Bedingungen

Da sich der größte Teil der Handlung in einem Stadtpark abspielt, war ursprünglich geplant, die Skulpturen im Freien aufzustellen, also z.B. einem Park. Mittlerweile ziehe ich einen überdachten Ort vor, an dem die Figuren vor Wettereinflüssen und auch vor Vandalismus weitgehend geschützt sind.

Deshalb sehen meine Bedingungen bezüglich des Projektes mittlerweile folgendermaßen aus:

1. Ich bestehe darauf, die zwölf Steinskulpturen ungestört und ohne Zeitdruck ganz nach meinen eigenen Vorstellungen anzufertigen. Die Finanzierung wird vermutlich via Crowdfunding erfolgen, doch unabhängig von der Art der Finanzierung verbitte ich mir jegliche Einflussnahme auf die Gestaltung der Skulpturen.

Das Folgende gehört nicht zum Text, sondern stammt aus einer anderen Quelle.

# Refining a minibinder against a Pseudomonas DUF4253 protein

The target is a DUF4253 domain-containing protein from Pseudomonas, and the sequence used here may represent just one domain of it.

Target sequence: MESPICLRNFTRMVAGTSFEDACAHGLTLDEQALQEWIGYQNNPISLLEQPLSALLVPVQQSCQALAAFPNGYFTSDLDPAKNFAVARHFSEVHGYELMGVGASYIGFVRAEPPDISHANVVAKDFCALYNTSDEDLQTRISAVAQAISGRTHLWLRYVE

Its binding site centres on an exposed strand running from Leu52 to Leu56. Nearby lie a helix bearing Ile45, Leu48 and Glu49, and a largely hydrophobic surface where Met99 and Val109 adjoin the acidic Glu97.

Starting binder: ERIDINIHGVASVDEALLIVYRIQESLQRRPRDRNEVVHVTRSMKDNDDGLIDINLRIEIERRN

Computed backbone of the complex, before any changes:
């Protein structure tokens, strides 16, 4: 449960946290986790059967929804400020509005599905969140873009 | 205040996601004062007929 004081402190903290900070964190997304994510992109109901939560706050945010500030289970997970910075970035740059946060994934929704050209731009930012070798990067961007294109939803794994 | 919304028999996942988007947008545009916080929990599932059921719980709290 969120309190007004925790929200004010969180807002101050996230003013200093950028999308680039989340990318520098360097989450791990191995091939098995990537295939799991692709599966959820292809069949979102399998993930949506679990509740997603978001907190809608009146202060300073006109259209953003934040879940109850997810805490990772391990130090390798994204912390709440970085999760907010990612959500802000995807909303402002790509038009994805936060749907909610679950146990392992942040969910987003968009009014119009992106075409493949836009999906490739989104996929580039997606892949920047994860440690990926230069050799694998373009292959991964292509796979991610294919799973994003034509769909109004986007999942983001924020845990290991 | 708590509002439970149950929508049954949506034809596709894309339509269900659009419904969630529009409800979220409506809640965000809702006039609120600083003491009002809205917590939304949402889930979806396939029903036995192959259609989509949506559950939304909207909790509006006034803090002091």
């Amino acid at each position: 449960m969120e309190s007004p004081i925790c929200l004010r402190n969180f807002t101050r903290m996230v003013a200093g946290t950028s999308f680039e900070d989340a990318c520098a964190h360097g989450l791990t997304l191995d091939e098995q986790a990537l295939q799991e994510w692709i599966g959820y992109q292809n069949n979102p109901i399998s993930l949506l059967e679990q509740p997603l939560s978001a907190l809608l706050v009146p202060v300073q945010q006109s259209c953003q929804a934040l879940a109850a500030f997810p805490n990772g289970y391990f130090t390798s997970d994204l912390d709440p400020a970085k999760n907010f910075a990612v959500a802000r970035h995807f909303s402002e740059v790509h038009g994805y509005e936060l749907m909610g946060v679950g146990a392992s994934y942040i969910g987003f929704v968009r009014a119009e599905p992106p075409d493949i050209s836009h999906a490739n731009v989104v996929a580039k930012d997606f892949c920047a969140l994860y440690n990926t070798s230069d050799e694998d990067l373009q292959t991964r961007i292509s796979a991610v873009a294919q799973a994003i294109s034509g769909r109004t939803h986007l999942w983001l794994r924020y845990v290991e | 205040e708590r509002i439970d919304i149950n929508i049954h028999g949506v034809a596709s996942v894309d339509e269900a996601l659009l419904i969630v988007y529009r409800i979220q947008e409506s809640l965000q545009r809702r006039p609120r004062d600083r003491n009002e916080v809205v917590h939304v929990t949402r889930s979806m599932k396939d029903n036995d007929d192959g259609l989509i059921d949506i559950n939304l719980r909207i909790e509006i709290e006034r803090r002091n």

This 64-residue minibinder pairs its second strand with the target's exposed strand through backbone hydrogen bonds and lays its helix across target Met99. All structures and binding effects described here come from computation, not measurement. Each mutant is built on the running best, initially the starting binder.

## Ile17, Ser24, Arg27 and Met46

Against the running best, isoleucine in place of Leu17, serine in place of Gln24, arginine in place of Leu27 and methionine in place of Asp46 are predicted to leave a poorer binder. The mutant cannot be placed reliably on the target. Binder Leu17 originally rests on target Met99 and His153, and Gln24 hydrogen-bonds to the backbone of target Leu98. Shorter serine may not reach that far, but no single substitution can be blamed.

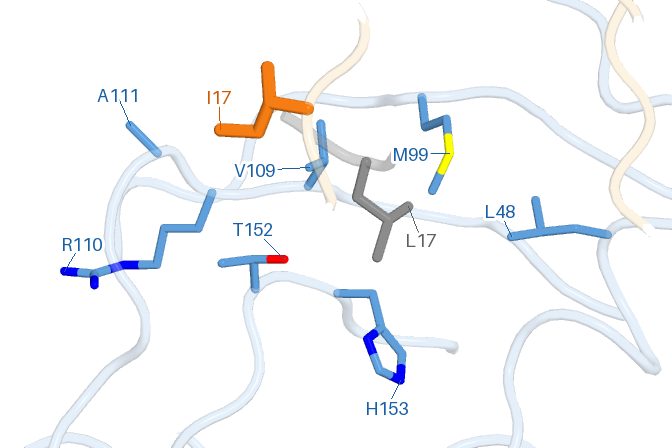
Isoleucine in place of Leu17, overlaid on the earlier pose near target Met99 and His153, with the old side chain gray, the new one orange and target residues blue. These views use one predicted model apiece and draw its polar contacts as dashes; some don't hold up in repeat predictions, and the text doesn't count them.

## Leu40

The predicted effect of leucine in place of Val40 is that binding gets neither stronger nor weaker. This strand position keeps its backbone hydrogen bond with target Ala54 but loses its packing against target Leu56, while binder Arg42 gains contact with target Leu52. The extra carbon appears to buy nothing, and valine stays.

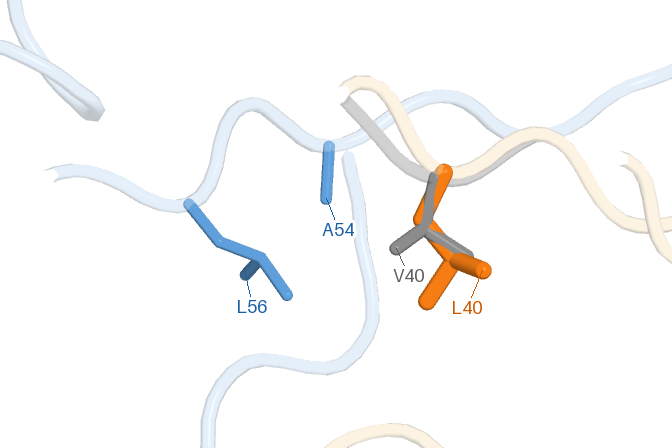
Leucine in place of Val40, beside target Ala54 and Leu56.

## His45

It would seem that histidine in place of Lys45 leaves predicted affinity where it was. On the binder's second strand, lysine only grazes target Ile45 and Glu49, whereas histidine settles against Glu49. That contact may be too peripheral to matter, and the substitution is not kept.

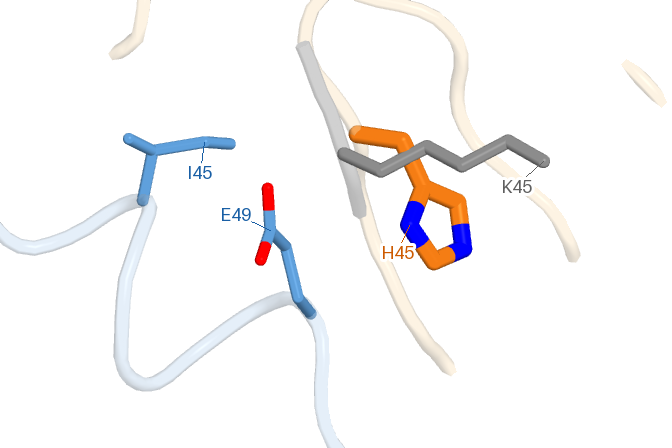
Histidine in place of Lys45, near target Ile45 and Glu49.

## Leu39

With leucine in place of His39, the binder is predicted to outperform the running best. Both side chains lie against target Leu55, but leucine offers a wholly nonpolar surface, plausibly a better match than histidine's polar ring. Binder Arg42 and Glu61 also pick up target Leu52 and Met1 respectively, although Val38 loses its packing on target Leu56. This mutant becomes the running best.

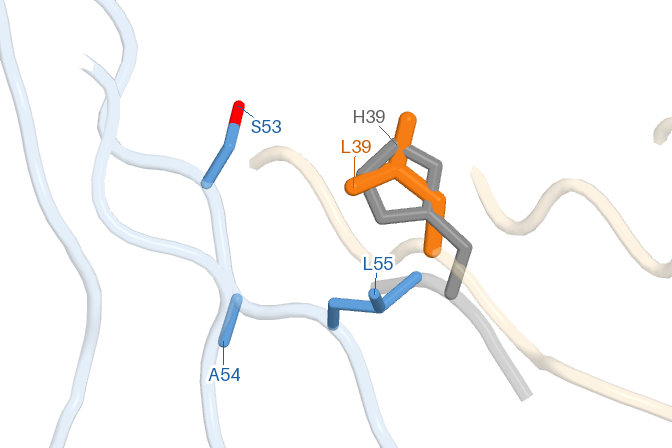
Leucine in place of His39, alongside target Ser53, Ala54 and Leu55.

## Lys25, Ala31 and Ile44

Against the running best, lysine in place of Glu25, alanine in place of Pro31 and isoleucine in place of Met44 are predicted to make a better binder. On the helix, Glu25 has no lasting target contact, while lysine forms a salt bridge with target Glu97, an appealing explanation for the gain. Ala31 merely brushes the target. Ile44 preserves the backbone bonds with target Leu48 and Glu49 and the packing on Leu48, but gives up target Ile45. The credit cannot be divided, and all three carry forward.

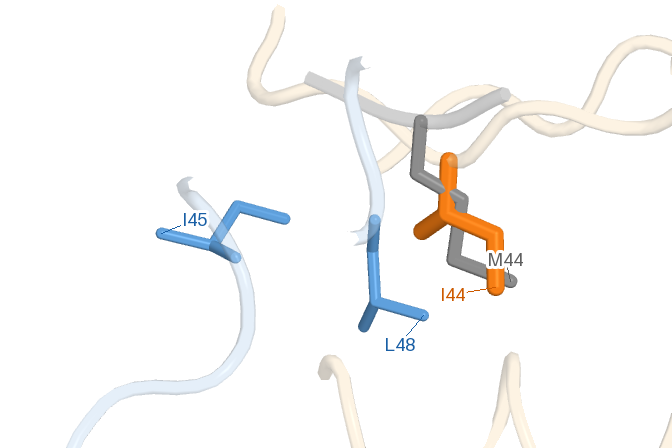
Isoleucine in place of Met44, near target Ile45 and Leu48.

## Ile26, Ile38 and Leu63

Das ist ganz alleine meine Sache, und wem das nicht passt, der möge sich bitte von dem Projekt fernhalten.

Sollte ich aus zwingenden Gründen (Tod, schwere Krankheit,…) nicht in der Lage sein, die Skulpturen zu vollenden, ist es durchaus in meinem Sinne, wenn ein Bildhauerkollege die Arbeit auf der Grundlage der bereits existierenden Holzmodelle weiterführt. Sinnvollerweise natürlich jemand mit einem ähnlichen Stil.

2. Die Figuren müssen am Ausstellungsort vor Wetter und Vandalismus geschützt sein.
Also z.B. in einem überdachten Bereich, einer Halle oder dergleichen.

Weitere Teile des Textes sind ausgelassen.